DATASET —

- - -

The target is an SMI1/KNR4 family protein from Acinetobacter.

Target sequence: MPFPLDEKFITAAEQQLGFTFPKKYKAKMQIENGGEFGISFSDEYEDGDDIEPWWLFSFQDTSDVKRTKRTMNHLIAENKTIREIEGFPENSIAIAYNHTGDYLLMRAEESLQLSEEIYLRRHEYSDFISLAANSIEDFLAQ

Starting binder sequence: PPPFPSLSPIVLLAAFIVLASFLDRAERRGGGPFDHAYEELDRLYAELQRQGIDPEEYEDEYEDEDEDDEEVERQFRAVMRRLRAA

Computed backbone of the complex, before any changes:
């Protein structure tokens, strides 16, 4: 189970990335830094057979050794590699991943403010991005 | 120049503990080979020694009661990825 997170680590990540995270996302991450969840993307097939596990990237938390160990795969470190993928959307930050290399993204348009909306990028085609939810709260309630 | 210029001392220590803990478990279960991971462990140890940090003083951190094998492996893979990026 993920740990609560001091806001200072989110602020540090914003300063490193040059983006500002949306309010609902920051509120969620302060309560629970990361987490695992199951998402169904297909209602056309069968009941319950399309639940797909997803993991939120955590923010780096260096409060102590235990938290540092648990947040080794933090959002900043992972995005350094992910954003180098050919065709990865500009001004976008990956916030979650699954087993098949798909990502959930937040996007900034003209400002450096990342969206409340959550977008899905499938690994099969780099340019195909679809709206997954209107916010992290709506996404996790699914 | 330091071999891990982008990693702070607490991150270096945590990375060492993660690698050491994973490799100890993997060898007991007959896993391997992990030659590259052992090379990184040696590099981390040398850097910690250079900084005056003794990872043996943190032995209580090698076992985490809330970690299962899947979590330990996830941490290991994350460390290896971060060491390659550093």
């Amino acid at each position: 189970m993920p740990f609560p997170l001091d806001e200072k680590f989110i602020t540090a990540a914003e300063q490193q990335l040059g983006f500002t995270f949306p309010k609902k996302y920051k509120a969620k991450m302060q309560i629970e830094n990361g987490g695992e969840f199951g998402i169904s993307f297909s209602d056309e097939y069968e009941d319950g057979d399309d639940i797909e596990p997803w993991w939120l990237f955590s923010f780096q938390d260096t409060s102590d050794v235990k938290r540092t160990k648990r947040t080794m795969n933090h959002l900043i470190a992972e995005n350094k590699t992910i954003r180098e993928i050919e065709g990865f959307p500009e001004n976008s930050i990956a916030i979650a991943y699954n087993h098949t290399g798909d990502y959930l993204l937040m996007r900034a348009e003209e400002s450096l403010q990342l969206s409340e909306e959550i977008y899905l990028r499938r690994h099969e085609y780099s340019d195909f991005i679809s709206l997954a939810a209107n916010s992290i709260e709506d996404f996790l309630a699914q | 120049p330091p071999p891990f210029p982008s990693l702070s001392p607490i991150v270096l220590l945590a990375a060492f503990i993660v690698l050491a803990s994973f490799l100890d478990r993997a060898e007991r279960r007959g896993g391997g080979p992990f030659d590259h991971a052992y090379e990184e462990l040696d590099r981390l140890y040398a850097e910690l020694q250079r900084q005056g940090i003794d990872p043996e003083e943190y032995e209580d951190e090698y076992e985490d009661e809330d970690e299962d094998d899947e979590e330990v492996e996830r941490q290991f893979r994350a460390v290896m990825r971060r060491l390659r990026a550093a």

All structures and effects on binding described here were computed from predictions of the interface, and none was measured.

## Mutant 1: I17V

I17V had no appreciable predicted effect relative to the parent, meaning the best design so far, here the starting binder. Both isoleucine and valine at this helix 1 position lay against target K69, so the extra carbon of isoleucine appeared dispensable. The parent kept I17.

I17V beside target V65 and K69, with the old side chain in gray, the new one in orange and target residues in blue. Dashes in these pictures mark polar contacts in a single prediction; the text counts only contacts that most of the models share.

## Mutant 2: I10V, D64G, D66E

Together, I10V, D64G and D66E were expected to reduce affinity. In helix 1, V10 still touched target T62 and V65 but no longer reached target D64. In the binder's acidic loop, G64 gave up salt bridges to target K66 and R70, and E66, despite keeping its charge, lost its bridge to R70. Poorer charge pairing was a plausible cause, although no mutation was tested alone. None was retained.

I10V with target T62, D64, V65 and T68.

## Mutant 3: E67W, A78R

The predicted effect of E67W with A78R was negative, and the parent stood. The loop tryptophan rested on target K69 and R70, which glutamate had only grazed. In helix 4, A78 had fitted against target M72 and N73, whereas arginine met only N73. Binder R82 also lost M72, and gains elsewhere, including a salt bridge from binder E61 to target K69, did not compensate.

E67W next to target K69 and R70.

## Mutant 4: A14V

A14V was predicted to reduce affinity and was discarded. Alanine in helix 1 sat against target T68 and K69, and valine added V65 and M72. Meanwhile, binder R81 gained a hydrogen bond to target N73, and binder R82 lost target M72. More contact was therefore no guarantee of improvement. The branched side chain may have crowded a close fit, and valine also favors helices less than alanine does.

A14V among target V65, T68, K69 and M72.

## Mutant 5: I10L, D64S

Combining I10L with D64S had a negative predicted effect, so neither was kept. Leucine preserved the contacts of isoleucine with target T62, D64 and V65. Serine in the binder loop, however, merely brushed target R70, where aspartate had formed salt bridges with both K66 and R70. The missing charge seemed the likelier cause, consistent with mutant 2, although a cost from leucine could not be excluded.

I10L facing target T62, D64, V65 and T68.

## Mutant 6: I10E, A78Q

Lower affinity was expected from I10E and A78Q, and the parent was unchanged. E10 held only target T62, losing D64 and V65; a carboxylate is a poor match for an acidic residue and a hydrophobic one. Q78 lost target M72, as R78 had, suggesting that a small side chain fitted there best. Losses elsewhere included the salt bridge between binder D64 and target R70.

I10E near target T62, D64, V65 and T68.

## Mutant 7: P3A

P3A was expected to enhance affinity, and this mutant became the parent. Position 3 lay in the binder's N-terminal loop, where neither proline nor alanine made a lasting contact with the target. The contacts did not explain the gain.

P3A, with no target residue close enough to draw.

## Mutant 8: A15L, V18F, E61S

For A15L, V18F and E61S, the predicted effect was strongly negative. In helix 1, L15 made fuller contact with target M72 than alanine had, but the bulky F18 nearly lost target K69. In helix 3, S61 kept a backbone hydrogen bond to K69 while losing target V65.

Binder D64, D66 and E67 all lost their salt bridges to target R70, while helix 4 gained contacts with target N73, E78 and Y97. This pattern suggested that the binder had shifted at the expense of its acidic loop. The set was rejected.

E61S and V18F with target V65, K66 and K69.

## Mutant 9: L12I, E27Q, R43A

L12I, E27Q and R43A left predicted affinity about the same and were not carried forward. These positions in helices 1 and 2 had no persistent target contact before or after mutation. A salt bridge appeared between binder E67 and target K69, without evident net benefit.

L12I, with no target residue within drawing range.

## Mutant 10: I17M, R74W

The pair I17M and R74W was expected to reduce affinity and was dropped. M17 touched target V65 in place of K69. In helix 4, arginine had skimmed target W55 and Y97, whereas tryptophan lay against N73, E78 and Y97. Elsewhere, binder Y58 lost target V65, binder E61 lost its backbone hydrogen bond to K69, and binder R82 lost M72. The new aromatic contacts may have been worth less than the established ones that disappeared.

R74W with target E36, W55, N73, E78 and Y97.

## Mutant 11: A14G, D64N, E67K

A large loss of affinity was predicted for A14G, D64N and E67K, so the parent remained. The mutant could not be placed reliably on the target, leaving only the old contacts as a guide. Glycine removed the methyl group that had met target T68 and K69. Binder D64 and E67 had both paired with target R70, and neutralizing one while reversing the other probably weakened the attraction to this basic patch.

- - -

DIRECTIONS —
Each record above is to be written out again exactly.

ANSWER SPACE —
The target is an SMI1/KNR4 family protein from Acinetobacter.

Target sequence: MPFPLDEKFITAAEQQLGFTFPKKYKAKMQIENGGEFGISFSDEYEDGDDIEPWWLFSFQDTSDVKRTKRTMNHLIAENKTIREIEGFPENSIAIAYNHTGDYLLMRAEESLQLSEEIYLRRHEYSDFISLAANSIEDFLAQ

Starting binder sequence: PPPFPSLSPIVLLAAFIVLASFLDRAERRGGGPFDHAYEELDRLYAELQRQGIDPEEYEDEYEDEDEDDEEVERQFRAVMRRLRAA

Computed backbone of the complex, before any changes:
């Protein structure tokens, strides 16, 4: 189970990335830094057979050794590699991943403010991005 | 120049503990080979020694009661990825 997170680590990540995270996302991450969840993307097939596990990237938390160990795969470190993928959307930050290399993204348009909306990028085609939810709260309630 | 210029001392220590803990478990279960991971462990140890940090003083951190094998492996893979990026 993920740990609560001091806001200072989110602020540090914003300063490193040059983006500002949306309010609902920051509120969620302060309560629970990361987490695992199951998402169904297909209602056309069968009941319950399309639940797909997803993991939120955590923010780096260096409060102590235990938290540092648990947040080794933090959002900043992972995005350094992910954003180098050919065709990865500009001004976008990956916030979650699954087993098949798909990502959930937040996007900034003209400002450096990342969206409340959550977008899905499938690994099969780099340019195909679809709206997954209107916010992290709506996404996790699914 | 330091071999891990982008990693702070607490991150270096945590990375060492993660690698050491994973490799100890993997060898007991007959896993391997992990030659590259052992090379990184040696590099981390040398850097910690250079900084005056003794990872043996943190032995209580090698076992985490809330970690299962899947979590330990996830941490290991994350460390290896971060060491390659550093």
């Amino acid at each position: 189970m993920p740990f609560p997170l001091d806001e200072k680590f989110i602020t540090a990540a914003e300063q490193q990335l040059g983006f500002t995270f949306p309010k609902k996302y920051k509120a969620k991450m302060q309560i629970e830094n990361g987490g695992e969840f199951g998402i169904s993307f297909s209602d056309e097939y069968e009941d319950g057979d399309d639940i797909e596990p997803w993991w939120l990237f955590s923010f780096q938390d260096t409060s102590d050794v235990k938290r540092t160990k648990r947040t080794m795969n933090h959002l900043i470190a992972e995005n350094k590699t992910i954003r180098e993928i050919e065709g990865f959307p500009e001004n976008s930050i990956a916030i979650a991943y699954n087993h098949t290399g798909d990502y959930l993204l937040m996007r900034a348009e003209e400002s450096l403010q990342l969206s409340e909306e959550i977008y899905l990028r499938r690994h099969e085609y780099s340019d195909f991005i679809s709206l997954a939810a209107n916010s992290i709260e709506d996404f996790l309630a699914q | 120049p330091p071999p891990f210029p982008s990693l702070s001392p607490i991150v270096l220590l945590a990375a060492f503990i993660v690698l050491a803990s994973f490799l100890d478990r993997a060898e007991r279960r007959g896993g391997g080979p992990f030659d590259h991971a052992y090379e990184e462990l040696d590099r981390l140890y040398a850097e910690l020694q250079r900084q005056g940090i003794d990872p043996e003083e943190y032995e209580d951190e090698y076992e985490d009661e809330d970690e299962d094998d899947e979590e330990v492996e996830r941490q290991f893979r994350a460390v290896m990825r971060r060491l390659r990026a550093a």

All structures and effects on binding described here were computed from predictions of the interface, and none was measured.

## Mutant 1: I17V

I17V had no appreciable predicted effect relative to the parent, meaning the best design so far, here the starting binder. Both isoleucine and valine at this helix 1 position lay against target K69, so the extra carbon of isoleucine appeared dispensable. The parent kept I17.

I17V beside target V65 and K69, with the old side chain in gray, the new one in orange and target residues in blue. Dashes in these pictures mark polar contacts in a single prediction; the text counts only contacts that most of the models share.

## Mutant 2: I10V, D64G, D66E

Together, I10V, D64G and D66E were expected to reduce affinity. In helix 1, V10 still touched target T62 and V65 but no longer reached target D64. In the binder's acidic loop, G64 gave up salt bridges to target K66 and R70, and E66, despite keeping its charge, lost its bridge to R70. Poorer charge pairing was a plausible cause, although no mutation was tested alone. None was retained.

I10V with target T62, D64, V65 and T68.

## Mutant 3: E67W, A78R

The predicted effect of E67W with A78R was negative, and the parent stood. The loop tryptophan rested on target K69 and R70, which glutamate had only grazed. In helix 4, A78 had fitted against target M72 and N73, whereas arginine met only N73. Binder R82 also lost M72, and gains elsewhere, including a salt bridge from binder E61 to target K69, did not compensate.

E67W next to target K69 and R70.

## Mutant 4: A14V

A14V was predicted to reduce affinity and was discarded. Alanine in helix 1 sat against target T68 and K69, and valine added V65 and M72. Meanwhile, binder R81 gained a hydrogen bond to target N73, and binder R82 lost target M72. More contact was therefore no guarantee of improvement. The branched side chain may have crowded a close fit, and valine also favors helices less than alanine does.

A14V among target V65, T68, K69 and M72.

## Mutant 5: I10L, D64S

Combining I10L with D64S had a negative predicted effect, so neither was kept. Leucine preserved the contacts of isoleucine with target T62, D64 and V65. Serine in the binder loop, however, merely brushed target R70, where aspartate had formed salt bridges with both K66 and R70. The missing charge seemed the likelier cause, consistent with mutant 2, although a cost from leucine could not be excluded.

I10L facing target T62, D64, V65 and T68.

## Mutant 6: I10E, A78Q

Lower affinity was expected from I10E and A78Q, and the parent was unchanged. E10 held only target T62, losing D64 and V65; a carboxylate is a poor match for an acidic residue and a hydrophobic one. Q78 lost target M72, as R78 had, suggesting that a small side chain fitted there best. Losses elsewhere included the salt bridge between binder D64 and target R70.

I10E near target T62, D64, V65 and T68.

## Mutant 7: P3A

P3A was expected to enhance affinity, and this mutant became the parent. Position 3 lay in the binder's N-terminal loop, where neither proline nor alanine made a lasting contact with the target. The contacts did not explain the gain.

P3A, with no target residue close enough to draw.

## Mutant 8: A15L, V18F, E61S

For A15L, V18F and E61S, the predicted effect was strongly negative. In helix 1, L15 made fuller contact with target M72 than alanine had, but the bulky F18 nearly lost target K69. In helix 3, S61 kept a backbone hydrogen bond to K69 while losing target V65.

Binder D64, D66 and E67 all lost their salt bridges to target R70, while helix 4 gained contacts with target N73, E78 and Y97. This pattern suggested that the binder had shifted at the expense of its acidic loop. The set was rejected.

E61S and V18F with target V65, K66 and K69.

## Mutant 9: L12I, E27Q, R43A

L12I, E27Q and R43A left predicted affinity about the same and were not carried forward. These positions in helices 1 and 2 had no persistent target contact before or after mutation. A salt bridge appeared between binder E67 and target K69, without evident net benefit.

L12I, with no target residue within drawing range.

## Mutant 10: I17M, R74W

The pair I17M and R74W was expected to reduce affinity and was dropped. M17 touched target V65 in place of K69. In helix 4, arginine had skimmed target W55 and Y97, whereas tryptophan lay against N73, E78 and Y97. Elsewhere, binder Y58 lost target V65, binder E61 lost its backbone hydrogen bond to K69, and binder R82 lost M72. The new aromatic contacts may have been worth less than the established ones that disappeared.

R74W with target E36, W55, N73, E78 and Y97.

## Mutant 11: A14G, D64N, E67K

A large loss of affinity was predicted for A14G, D64N and E67K, so the parent remained. The mutant could not be placed reliably on the target, leaving only the old contacts as a guide. Glycine removed the methyl group that had met target T68 and K69. Binder D64 and E67 had both paired with target R70, and neutralizing one while reversing the other probably weakened the attraction to this basic patch.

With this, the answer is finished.